BEGIN MATERIALS PROVIDED

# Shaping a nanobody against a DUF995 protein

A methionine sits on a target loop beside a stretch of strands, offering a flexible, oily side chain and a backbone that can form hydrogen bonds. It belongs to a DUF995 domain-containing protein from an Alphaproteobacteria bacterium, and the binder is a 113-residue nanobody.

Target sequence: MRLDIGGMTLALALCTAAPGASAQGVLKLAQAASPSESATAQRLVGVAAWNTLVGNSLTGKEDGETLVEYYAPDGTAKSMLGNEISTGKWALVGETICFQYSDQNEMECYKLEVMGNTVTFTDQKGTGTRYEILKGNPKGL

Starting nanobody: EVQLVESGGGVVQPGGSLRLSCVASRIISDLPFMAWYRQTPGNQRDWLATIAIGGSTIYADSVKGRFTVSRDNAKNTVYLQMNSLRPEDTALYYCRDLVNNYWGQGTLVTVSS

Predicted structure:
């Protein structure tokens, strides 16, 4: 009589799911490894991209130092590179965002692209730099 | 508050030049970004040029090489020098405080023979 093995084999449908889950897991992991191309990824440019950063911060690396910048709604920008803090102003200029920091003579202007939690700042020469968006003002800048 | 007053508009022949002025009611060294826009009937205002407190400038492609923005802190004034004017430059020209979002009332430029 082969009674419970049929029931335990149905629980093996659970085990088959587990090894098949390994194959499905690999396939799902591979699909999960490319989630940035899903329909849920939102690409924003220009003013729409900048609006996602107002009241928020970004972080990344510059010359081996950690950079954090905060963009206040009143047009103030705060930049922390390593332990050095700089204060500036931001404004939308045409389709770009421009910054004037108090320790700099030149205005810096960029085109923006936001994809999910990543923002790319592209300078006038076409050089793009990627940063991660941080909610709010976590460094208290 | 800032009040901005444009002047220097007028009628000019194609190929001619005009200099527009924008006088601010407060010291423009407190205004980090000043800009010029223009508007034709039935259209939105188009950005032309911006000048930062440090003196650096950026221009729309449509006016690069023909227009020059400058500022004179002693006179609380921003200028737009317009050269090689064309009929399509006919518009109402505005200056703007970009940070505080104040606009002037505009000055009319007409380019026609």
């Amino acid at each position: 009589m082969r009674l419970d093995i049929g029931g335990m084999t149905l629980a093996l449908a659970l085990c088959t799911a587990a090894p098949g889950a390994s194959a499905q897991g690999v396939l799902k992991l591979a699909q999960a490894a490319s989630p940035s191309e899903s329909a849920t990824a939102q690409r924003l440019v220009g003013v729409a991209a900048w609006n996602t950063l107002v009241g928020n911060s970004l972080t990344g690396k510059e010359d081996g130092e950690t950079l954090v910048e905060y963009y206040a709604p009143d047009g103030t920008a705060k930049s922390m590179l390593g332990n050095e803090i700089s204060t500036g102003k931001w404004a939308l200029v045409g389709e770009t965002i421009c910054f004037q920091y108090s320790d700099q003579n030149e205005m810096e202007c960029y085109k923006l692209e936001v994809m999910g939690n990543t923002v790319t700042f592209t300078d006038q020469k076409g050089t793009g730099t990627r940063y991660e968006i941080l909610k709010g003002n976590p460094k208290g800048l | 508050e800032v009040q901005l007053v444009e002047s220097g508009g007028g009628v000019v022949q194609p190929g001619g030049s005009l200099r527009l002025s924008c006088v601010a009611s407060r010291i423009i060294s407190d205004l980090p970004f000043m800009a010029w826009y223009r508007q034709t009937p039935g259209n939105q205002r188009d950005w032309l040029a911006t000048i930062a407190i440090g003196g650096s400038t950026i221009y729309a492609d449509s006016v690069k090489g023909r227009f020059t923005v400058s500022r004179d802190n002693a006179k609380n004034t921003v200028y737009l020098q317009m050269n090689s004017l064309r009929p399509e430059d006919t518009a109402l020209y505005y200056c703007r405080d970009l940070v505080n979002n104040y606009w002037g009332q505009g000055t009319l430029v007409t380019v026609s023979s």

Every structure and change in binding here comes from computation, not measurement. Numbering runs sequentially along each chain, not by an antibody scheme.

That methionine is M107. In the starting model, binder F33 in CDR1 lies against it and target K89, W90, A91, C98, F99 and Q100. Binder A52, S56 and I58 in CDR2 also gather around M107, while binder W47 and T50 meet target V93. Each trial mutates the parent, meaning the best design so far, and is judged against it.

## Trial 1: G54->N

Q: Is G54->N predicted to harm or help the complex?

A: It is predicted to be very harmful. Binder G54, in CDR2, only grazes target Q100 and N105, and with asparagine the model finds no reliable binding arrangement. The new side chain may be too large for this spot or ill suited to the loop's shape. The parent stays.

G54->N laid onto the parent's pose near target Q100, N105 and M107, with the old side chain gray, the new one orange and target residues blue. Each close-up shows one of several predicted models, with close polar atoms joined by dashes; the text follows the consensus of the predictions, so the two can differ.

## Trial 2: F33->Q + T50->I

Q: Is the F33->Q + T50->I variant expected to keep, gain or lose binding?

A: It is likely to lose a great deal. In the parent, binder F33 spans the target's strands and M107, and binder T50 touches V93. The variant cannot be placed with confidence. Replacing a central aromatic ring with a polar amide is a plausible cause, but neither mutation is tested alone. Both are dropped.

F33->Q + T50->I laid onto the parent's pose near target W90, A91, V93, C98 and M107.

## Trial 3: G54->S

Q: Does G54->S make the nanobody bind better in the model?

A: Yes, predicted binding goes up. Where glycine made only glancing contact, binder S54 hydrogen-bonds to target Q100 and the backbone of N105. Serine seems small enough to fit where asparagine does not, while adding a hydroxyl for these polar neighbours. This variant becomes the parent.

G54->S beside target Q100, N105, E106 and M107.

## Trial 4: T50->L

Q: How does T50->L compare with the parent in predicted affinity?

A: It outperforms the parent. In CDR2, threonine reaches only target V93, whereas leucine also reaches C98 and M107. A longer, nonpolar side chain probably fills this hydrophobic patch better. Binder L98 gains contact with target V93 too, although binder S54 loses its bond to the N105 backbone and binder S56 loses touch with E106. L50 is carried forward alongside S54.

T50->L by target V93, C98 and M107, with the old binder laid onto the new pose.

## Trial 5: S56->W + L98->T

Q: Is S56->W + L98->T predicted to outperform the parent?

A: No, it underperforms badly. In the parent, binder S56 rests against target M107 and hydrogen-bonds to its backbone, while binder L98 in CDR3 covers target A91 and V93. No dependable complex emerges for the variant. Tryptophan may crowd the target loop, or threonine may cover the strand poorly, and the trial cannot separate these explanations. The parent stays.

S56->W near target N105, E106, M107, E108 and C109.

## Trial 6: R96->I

END MATERIALS PROVIDED

EXERCISE GOAL
Retype the entries in full. Keep every line identical.

PROBLEM SOLUTION
# Shaping a nanobody against a DUF995 protein

A methionine sits on a target loop beside a stretch of strands, offering a flexible, oily side chain and a backbone that can form hydrogen bonds. It belongs to a DUF995 domain-containing protein from an Alphaproteobacteria bacterium, and the binder is a 113-residue nanobody.

Target sequence: MRLDIGGMTLALALCTAAPGASAQGVLKLAQAASPSESATAQRLVGVAAWNTLVGNSLTGKEDGETLVEYYAPDGTAKSMLGNEISTGKWALVGETICFQYSDQNEMECYKLEVMGNTVTFTDQKGTGTRYEILKGNPKGL

Starting nanobody: EVQLVESGGGVVQPGGSLRLSCVASRIISDLPFMAWYRQTPGNQRDWLATIAIGGSTIYADSVKGRFTVSRDNAKNTVYLQMNSLRPEDTALYYCRDLVNNYWGQGTLVTVSS

Predicted structure:
């Protein structure tokens, strides 16, 4: 009589799911490894991209130092590179965002692209730099 | 508050030049970004040029090489020098405080023979 093995084999449908889950897991992991191309990824440019950063911060690396910048709604920008803090102003200029920091003579202007939690700042020469968006003002800048 | 007053508009022949002025009611060294826009009937205002407190400038492609923005802190004034004017430059020209979002009332430029 082969009674419970049929029931335990149905629980093996659970085990088959587990090894098949390994194959499905690999396939799902591979699909999960490319989630940035899903329909849920939102690409924003220009003013729409900048609006996602107002009241928020970004972080990344510059010359081996950690950079954090905060963009206040009143047009103030705060930049922390390593332990050095700089204060500036931001404004939308045409389709770009421009910054004037108090320790700099030149205005810096960029085109923006936001994809999910990543923002790319592209300078006038076409050089793009990627940063991660941080909610709010976590460094208290 | 800032009040901005444009002047220097007028009628000019194609190929001619005009200099527009924008006088601010407060010291423009407190205004980090000043800009010029223009508007034709039935259209939105188009950005032309911006000048930062440090003196650096950026221009729309449509006016690069023909227009020059400058500022004179002693006179609380921003200028737009317009050269090689064309009929399509006919518009109402505005200056703007970009940070505080104040606009002037505009000055009319007409380019026609």
């Amino acid at each position: 009589m082969r009674l419970d093995i049929g029931g335990m084999t149905l629980a093996l449908a659970l085990c088959t799911a587990a090894p098949g889950a390994s194959a499905q897991g690999v396939l799902k992991l591979a699909q999960a490894a490319s989630p940035s191309e899903s329909a849920t990824a939102q690409r924003l440019v220009g003013v729409a991209a900048w609006n996602t950063l107002v009241g928020n911060s970004l972080t990344g690396k510059e010359d081996g130092e950690t950079l954090v910048e905060y963009y206040a709604p009143d047009g103030t920008a705060k930049s922390m590179l390593g332990n050095e803090i700089s204060t500036g102003k931001w404004a939308l200029v045409g389709e770009t965002i421009c910054f004037q920091y108090s320790d700099q003579n030149e205005m810096e202007c960029y085109k923006l692209e936001v994809m999910g939690n990543t923002v790319t700042f592209t300078d006038q020469k076409g050089t793009g730099t990627r940063y991660e968006i941080l909610k709010g003002n976590p460094k208290g800048l | 508050e800032v009040q901005l007053v444009e002047s220097g508009g007028g009628v000019v022949q194609p190929g001619g030049s005009l200099r527009l002025s924008c006088v601010a009611s407060r010291i423009i060294s407190d205004l980090p970004f000043m800009a010029w826009y223009r508007q034709t009937p039935g259209n939105q205002r188009d950005w032309l040029a911006t000048i930062a407190i440090g003196g650096s400038t950026i221009y729309a492609d449509s006016v690069k090489g023909r227009f020059t923005v400058s500022r004179d802190n002693a006179k609380n004034t921003v200028y737009l020098q317009m050269n090689s004017l064309r009929p399509e430059d006919t518009a109402l020209y505005y200056c703007r405080d970009l940070v505080n979002n104040y606009w002037g009332q505009g000055t009319l430029v007409t380019v026609s023979s």

Every structure and change in binding here comes from computation, not measurement. Numbering runs sequentially along each chain, not by an antibody scheme.

That methionine is M107. In the starting model, binder F33 in CDR1 lies against it and target K89, W90, A91, C98, F99 and Q100. Binder A52, S56 and I58 in CDR2 also gather around M107, while binder W47 and T50 meet target V93. Each trial mutates the parent, meaning the best design so far, and is judged against it.

## Trial 1: G54->N

Q: Is G54->N predicted to harm or help the complex?

A: It is predicted to be very harmful. Binder G54, in CDR2, only grazes target Q100 and N105, and with asparagine the model finds no reliable binding arrangement. The new side chain may be too large for this spot or ill suited to the loop's shape. The parent stays.

G54->N laid onto the parent's pose near target Q100, N105 and M107, with the old side chain gray, the new one orange and target residues blue. Each close-up shows one of several predicted models, with close polar atoms joined by dashes; the text follows the consensus of the predictions, so the two can differ.

## Trial 2: F33->Q + T50->I

Q: Is the F33->Q + T50->I variant expected to keep, gain or lose binding?

A: It is likely to lose a great deal. In the parent, binder F33 spans the target's strands and M107, and binder T50 touches V93. The variant cannot be placed with confidence. Replacing a central aromatic ring with a polar amide is a plausible cause, but neither mutation is tested alone. Both are dropped.

F33->Q + T50->I laid onto the parent's pose near target W90, A91, V93, C98 and M107.

## Trial 3: G54->S

Q: Does G54->S make the nanobody bind better in the model?

A: Yes, predicted binding goes up. Where glycine made only glancing contact, binder S54 hydrogen-bonds to target Q100 and the backbone of N105. Serine seems small enough to fit where asparagine does not, while adding a hydroxyl for these polar neighbours. This variant becomes the parent.

G54->S beside target Q100, N105, E106 and M107.

## Trial 4: T50->L

Q: How does T50->L compare with the parent in predicted affinity?

A: It outperforms the parent. In CDR2, threonine reaches only target V93, whereas leucine also reaches C98 and M107. A longer, nonpolar side chain probably fills this hydrophobic patch better. Binder L98 gains contact with target V93 too, although binder S54 loses its bond to the N105 backbone and binder S56 loses touch with E106. L50 is carried forward alongside S54.

T50->L by target V93, C98 and M107, with the old binder laid onto the new pose.

## Trial 5: S56->W + L98->T

Q: Is S56->W + L98->T predicted to outperform the parent?

A: No, it underperforms badly. In the parent, binder S56 rests against target M107 and hydrogen-bonds to its backbone, while binder L98 in CDR3 covers target A91 and V93. No dependable complex emerges for the variant. Tryptophan may crowd the target loop, or threonine may cover the strand poorly, and the trial cannot separate these explanations. The parent stays.

S56->W near target N105, E106, M107, E108 and C109.

## Trial 6: R96->I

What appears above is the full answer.